This week, your baby is as big as a coconut.
From now on the ultrasound examinations will show more distinctive features. You might even begin to see a resemblance.
Pregnant women can feel their baby's movement more clearly if they lie still or sit in a chair. In addition to feeling the movement, they may also hear the sound of the outside world as their baby kicks their mother's belly with their little feet.
Baby's small muscles are developing and the nervous system is strengthening the five senses. Their little fingers will attempt to grasp the small ears, nose and umbilical cord.
Your baby is getting stronger every day! Cartilage is turning into bone, and the limbs are now coordinated thanks to neurons that have connected to control them.
By the 22nd week of pregnancy, most women have adapted to the discomforting symptoms.
However, you may still be experiencing some discomfort and it is important to listen to your body and rest when you need to. Here are still some symptoms to watch out for:
The white residues you see is colostrum, which is produced by the breasts during the second trimester of pregnancy. It's perfectly normal during this stage of pregnancy even if it does not happen to everybody.
In early pregnancy, you will experience thin, milky white vaginal discharge, the amount of discharge will likely increase as your pregnancy progresses. It is similar to the vaginal discharge you might experience between periods, only heavier.
This is a normal symptom, but it can also occur before menstruation. The difference is that the discharge is thicker and heavier during pregnancy. This is due to the increased oestrogen in the body, which causes more blood flow to the vagina. Don't underestimate leukorrhea - it can help maintain a healthy balance of beneficial bacteria in the birth canal and vagina, and protect the developing baby.
Pregnancy causes the body to produce a lot of oestrogen, which relaxes the lower oesophageal sphincter and leads to acid reflux. This can cause a burning sensation in your chest and lead to indigestion. Although not bad for you, it can be uncomfortable. Healthy eating, regular small meals and keeping upright can help relieve the symptoms.
Numbness is one of the more common pregnancy symptoms. It is mainly related to posture and the build up of fluid (oedema) in the extremities. In daily life, you may maintain the same posture for a long time, compressing the nerve line. At the same time, you're getting less exercise or walking than you did before pregnancy, which results in poor blood circulation in the limbs. The uterus is also getting bigger as the baby grows, pressing on the pelvis. Regular movement and stretching will help, but remember to seek help from your Women's Health Physiotherapist if you have any concerns.
Being sick is the last thing on one's mind, especially when pregnant.

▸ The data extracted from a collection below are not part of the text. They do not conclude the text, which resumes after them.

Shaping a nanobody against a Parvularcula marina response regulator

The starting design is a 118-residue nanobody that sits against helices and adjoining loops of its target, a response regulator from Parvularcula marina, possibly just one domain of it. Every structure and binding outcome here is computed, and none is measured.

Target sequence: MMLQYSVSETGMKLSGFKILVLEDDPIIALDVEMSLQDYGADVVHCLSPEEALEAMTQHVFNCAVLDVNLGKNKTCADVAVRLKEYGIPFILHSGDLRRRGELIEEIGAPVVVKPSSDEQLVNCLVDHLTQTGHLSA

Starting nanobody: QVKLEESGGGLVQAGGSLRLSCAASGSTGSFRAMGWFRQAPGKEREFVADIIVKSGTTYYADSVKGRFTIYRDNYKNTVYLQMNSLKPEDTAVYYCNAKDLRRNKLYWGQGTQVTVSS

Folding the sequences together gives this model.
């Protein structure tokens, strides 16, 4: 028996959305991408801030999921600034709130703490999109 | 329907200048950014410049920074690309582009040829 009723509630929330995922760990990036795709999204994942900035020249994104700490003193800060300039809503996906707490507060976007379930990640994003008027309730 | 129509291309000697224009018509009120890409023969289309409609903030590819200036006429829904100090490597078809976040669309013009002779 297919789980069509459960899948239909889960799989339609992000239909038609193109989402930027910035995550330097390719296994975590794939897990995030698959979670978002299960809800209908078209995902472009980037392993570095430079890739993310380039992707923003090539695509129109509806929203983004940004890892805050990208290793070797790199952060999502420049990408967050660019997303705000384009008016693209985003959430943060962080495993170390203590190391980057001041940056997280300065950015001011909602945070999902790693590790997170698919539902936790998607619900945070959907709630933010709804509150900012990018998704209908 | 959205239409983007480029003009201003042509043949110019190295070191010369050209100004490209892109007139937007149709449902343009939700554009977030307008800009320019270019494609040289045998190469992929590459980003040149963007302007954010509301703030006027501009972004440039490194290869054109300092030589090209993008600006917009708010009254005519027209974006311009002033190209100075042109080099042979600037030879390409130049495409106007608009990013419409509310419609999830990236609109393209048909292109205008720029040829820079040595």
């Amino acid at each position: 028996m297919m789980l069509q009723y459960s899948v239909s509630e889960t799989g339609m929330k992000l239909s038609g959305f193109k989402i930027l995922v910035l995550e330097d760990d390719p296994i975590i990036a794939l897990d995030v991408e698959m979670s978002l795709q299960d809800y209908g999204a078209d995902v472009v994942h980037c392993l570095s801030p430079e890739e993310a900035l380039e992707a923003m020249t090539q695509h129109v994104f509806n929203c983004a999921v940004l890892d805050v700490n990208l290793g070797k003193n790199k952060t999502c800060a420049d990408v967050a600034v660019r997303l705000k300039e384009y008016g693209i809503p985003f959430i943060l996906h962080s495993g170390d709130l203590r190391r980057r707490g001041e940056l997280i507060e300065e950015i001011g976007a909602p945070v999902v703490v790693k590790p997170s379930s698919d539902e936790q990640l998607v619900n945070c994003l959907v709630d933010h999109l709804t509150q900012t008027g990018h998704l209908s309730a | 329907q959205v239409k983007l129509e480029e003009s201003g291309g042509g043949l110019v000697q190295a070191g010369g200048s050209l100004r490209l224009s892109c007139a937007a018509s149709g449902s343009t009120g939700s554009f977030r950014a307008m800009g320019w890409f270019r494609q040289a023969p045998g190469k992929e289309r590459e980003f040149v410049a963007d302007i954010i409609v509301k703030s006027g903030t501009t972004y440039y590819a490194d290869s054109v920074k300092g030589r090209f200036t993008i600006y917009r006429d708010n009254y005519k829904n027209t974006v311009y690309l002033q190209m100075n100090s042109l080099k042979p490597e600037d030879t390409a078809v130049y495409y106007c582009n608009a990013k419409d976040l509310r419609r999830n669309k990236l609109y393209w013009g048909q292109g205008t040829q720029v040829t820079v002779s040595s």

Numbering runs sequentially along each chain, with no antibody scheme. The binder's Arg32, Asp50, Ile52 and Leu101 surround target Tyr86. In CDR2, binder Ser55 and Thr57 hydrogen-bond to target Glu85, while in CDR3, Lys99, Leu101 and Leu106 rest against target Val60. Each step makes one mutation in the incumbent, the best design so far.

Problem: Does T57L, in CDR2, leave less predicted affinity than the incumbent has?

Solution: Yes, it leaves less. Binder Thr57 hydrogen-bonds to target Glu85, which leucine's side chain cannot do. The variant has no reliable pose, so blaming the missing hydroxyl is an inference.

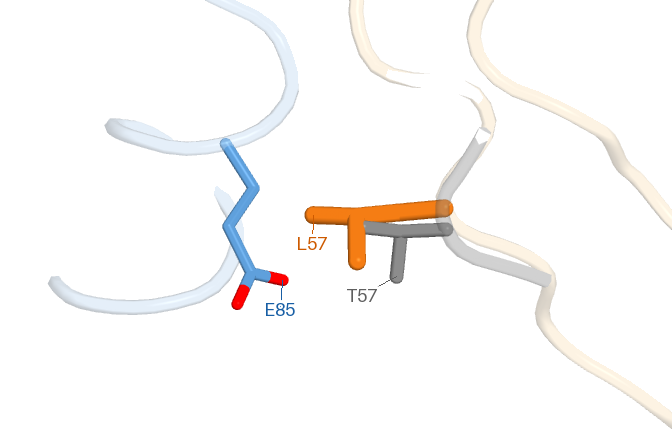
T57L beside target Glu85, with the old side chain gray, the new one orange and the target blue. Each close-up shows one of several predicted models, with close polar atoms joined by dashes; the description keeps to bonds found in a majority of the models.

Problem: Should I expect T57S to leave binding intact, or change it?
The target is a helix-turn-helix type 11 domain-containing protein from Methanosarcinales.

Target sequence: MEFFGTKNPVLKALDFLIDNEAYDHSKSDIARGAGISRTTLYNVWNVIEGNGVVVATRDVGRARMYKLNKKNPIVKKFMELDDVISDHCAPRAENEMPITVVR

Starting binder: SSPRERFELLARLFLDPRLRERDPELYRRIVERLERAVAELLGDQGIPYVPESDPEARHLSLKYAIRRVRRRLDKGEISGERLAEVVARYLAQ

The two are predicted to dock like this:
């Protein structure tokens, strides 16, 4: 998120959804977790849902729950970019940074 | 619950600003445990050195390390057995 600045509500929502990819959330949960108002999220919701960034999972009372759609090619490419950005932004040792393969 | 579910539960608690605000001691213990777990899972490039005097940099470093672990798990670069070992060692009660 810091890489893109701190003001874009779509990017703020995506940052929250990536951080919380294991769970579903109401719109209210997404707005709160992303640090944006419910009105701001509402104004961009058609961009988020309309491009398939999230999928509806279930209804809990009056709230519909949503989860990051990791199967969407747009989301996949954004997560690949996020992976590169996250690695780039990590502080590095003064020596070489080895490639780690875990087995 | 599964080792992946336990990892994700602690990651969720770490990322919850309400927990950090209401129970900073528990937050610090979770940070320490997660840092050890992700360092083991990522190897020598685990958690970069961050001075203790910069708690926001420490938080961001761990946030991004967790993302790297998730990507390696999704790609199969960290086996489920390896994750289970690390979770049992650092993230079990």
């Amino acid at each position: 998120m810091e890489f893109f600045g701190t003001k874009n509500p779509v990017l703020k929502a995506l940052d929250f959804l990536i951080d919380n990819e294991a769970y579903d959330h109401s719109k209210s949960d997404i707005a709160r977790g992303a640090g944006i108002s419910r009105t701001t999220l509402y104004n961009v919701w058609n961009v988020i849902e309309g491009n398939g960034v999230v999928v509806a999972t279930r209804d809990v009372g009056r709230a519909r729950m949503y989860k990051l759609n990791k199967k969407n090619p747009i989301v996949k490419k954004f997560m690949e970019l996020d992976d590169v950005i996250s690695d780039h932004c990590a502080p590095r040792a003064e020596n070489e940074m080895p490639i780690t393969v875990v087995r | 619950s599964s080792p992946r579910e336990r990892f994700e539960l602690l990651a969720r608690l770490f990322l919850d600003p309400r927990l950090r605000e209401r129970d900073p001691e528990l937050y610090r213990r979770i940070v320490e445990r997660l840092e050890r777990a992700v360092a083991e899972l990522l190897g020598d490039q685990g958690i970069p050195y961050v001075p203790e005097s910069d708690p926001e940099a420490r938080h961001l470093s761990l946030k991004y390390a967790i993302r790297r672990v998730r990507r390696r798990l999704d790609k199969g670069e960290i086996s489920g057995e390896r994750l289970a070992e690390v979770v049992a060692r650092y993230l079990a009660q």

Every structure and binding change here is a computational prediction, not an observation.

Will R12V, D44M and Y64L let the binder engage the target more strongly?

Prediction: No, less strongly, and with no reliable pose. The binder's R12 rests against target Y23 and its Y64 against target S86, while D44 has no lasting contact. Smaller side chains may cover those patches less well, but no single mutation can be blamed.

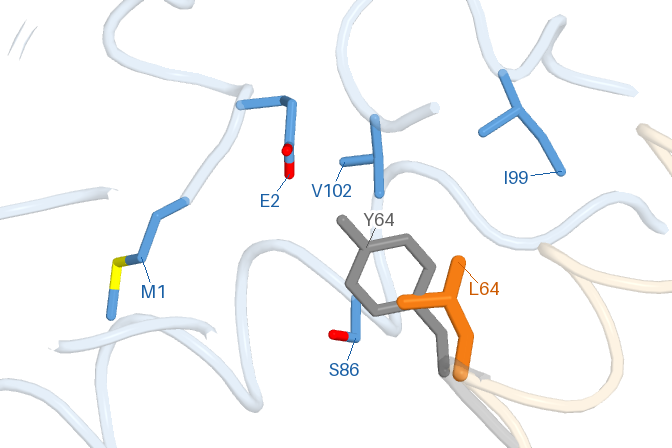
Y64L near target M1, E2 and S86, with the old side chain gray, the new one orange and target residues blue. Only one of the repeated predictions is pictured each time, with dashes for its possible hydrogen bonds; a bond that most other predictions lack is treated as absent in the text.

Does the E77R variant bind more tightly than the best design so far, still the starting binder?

However, due to the slight suppression of the immune system in pregnant women, they are more likely to get sick than the average person. Many pregnant women are worried that taking medicine will affect the fetus in the womb, but in fact, delaying treatment may lead to more serious complications.
If a pregnant woman develops common symptoms of the common cold, such as a sore throat, runny nose, or cough, it is recommended that she seek medical attention as soon as possible. The doctor will prescribe medicines suitable for pregnant women to help her recover quickly. If a pregnant woman develops fever symptoms, it must be treated promptly to avoid any adverse effects on the fetus caused by prolonged fever. In the second trimester (weeks 13-27), the fetus is relatively stable. If one wishes to go on a short trip, this will be the most suitable period during the entire pregnancy! It is recommended that they discuss with their obstetrician before departure, and bring medical records and a safe medicine kit suitable for pregnant women to make them feel more at ease throughout the journey.